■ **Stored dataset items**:
____
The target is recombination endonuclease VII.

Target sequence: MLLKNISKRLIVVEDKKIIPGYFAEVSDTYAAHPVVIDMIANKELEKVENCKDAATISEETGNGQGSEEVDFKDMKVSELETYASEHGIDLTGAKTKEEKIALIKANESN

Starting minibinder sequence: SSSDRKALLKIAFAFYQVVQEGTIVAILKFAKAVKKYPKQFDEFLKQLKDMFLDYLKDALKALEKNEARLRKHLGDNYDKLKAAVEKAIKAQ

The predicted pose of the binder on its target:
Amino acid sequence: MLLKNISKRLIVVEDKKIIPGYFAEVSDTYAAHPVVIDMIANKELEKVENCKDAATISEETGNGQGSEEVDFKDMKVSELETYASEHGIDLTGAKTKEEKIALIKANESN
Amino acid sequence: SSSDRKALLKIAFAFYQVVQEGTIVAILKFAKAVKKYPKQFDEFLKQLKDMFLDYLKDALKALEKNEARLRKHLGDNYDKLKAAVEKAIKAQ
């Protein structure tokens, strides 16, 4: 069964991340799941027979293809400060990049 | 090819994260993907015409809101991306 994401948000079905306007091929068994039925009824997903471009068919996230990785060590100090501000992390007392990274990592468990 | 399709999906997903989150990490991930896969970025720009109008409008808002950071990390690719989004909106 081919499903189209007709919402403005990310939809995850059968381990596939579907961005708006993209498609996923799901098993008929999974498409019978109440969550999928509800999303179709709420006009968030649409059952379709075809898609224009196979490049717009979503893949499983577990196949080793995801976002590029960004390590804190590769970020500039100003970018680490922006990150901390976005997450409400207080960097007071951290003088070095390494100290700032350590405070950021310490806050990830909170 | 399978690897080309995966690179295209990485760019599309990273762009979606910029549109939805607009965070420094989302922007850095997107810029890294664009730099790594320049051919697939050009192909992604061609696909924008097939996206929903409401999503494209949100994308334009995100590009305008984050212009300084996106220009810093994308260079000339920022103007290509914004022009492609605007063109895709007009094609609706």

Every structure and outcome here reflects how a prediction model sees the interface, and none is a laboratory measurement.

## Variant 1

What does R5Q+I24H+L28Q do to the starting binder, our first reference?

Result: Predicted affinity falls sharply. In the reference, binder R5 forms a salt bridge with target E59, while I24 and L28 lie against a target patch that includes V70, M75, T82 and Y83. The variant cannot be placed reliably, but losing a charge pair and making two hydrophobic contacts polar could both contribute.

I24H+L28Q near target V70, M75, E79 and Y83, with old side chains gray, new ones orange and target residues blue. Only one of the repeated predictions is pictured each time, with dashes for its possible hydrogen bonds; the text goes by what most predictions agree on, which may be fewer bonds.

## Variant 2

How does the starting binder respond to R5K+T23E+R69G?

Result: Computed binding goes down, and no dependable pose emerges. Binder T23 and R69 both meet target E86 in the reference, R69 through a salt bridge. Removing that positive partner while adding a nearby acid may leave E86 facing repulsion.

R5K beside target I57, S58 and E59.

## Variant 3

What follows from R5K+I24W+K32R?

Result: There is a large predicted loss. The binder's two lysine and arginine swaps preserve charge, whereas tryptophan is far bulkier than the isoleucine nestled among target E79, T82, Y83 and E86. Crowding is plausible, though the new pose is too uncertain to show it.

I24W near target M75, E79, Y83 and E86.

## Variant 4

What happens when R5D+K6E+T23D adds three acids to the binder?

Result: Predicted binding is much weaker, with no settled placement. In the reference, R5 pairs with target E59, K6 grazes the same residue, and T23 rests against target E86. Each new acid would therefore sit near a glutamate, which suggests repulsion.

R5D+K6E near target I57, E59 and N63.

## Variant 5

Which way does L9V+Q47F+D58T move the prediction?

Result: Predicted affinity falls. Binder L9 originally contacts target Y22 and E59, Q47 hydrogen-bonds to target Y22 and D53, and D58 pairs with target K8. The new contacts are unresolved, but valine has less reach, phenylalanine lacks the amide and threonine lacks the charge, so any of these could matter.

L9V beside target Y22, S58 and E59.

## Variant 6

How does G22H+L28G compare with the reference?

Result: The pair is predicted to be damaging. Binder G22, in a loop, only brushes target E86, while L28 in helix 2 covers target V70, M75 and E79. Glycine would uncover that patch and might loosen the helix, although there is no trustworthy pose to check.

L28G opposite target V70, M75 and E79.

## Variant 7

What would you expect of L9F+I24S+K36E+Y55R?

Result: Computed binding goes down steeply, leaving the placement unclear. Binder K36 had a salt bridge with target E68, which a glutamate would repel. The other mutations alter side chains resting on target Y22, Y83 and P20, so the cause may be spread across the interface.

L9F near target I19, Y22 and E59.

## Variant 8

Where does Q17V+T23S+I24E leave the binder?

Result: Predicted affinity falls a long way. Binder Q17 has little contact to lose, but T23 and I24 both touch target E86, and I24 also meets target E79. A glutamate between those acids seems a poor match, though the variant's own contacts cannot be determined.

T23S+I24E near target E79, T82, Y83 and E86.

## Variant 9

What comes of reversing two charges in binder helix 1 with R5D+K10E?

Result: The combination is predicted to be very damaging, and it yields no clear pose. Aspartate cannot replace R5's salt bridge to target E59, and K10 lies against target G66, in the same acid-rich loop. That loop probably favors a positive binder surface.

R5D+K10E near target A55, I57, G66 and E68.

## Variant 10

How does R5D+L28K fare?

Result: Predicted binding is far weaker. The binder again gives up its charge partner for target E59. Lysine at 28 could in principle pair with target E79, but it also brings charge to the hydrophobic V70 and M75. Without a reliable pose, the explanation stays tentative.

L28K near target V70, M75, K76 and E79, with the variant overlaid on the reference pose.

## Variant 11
____
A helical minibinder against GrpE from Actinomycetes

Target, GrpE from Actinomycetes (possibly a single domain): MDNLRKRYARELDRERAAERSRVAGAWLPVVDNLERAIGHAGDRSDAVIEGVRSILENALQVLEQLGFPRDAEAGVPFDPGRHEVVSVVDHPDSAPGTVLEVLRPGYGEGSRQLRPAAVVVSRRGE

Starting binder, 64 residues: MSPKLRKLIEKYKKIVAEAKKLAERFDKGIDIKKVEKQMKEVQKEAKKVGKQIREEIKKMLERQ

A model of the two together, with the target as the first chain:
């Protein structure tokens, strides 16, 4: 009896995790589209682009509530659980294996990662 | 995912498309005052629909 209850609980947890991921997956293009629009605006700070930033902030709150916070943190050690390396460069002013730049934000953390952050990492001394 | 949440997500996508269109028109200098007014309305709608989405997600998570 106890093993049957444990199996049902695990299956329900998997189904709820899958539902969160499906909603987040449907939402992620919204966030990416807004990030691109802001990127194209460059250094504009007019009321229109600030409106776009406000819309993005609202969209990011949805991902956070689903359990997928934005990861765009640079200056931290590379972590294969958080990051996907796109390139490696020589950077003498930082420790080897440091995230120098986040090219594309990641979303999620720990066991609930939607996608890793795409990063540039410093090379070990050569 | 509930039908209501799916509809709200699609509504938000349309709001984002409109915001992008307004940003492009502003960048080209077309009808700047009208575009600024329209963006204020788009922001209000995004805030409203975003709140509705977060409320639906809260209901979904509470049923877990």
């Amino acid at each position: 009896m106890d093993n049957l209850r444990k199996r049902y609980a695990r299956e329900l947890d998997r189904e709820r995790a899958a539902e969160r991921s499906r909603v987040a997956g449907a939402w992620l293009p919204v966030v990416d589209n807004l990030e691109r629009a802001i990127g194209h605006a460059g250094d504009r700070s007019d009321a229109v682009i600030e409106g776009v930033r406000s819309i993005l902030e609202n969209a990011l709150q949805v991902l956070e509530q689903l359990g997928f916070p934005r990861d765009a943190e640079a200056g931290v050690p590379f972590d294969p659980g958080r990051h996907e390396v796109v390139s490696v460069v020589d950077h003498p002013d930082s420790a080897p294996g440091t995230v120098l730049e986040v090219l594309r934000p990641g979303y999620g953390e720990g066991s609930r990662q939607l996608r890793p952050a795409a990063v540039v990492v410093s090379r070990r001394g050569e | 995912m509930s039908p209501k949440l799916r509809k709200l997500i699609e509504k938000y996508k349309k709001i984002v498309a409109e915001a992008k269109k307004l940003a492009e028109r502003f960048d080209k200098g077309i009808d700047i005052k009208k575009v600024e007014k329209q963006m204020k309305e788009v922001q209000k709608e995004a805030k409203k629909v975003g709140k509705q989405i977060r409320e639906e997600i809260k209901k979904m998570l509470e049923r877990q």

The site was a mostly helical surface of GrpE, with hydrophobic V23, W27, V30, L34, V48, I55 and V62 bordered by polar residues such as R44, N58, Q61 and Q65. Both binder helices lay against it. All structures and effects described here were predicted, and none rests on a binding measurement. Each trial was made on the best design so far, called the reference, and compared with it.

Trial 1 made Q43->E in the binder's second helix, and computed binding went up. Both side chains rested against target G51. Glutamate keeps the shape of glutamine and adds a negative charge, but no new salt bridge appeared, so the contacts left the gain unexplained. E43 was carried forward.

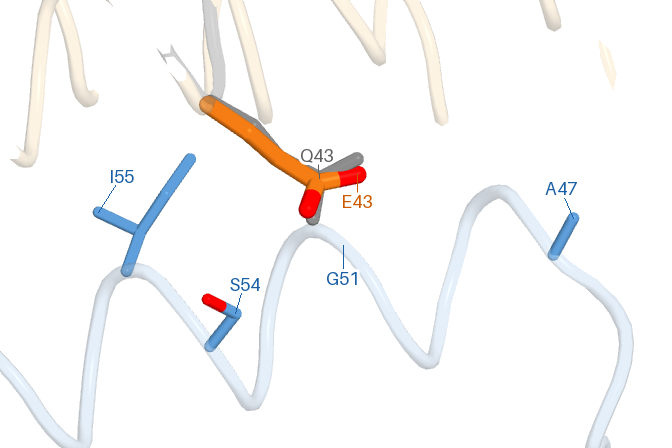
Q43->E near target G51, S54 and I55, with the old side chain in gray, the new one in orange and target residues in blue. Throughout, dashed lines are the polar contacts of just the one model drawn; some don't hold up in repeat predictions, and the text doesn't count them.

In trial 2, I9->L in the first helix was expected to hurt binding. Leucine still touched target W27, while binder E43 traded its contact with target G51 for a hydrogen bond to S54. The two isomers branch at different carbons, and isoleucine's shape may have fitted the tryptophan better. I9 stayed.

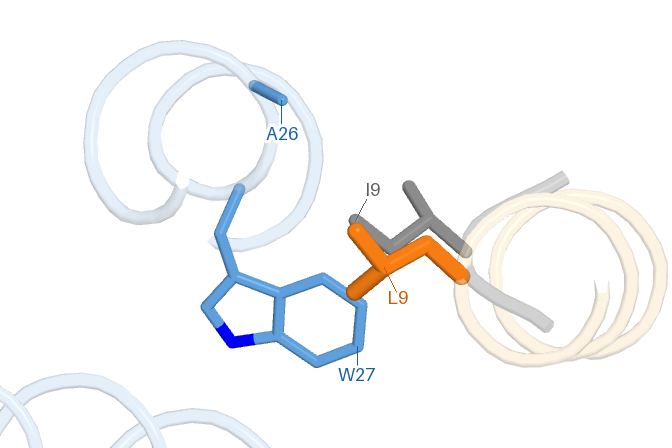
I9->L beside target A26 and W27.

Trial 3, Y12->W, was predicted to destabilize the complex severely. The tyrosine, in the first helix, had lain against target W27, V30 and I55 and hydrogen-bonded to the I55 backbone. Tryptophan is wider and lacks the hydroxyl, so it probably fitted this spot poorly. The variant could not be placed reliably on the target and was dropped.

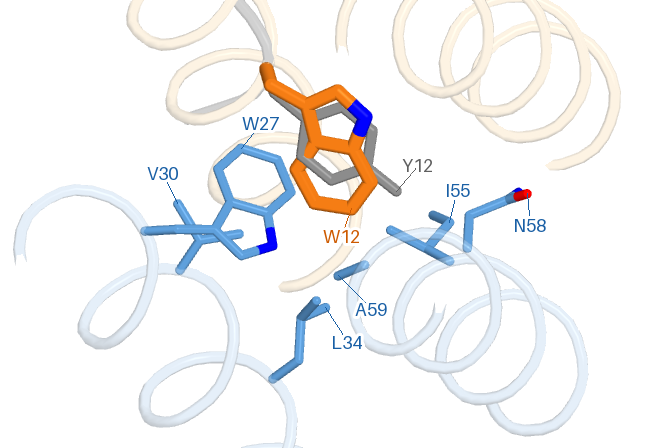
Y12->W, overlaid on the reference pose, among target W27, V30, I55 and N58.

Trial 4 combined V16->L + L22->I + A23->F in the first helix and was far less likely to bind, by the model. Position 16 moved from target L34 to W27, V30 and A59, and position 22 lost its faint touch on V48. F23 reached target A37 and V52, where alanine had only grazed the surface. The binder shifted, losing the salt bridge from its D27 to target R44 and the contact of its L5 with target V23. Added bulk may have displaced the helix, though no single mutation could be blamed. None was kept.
____
■ **How to complete this task**:
From the entries above, print the lines beginning at the one with "I24W near target M75, E79, Y83 and E86." and stopping after the one with "What happens when", exactly as written and with nothing else.

■ **Output below**:
I24W near target M75, E79, Y83 and E86.

## Variant 4

What happens when R5D+K6E+T23D adds three acids to the binder?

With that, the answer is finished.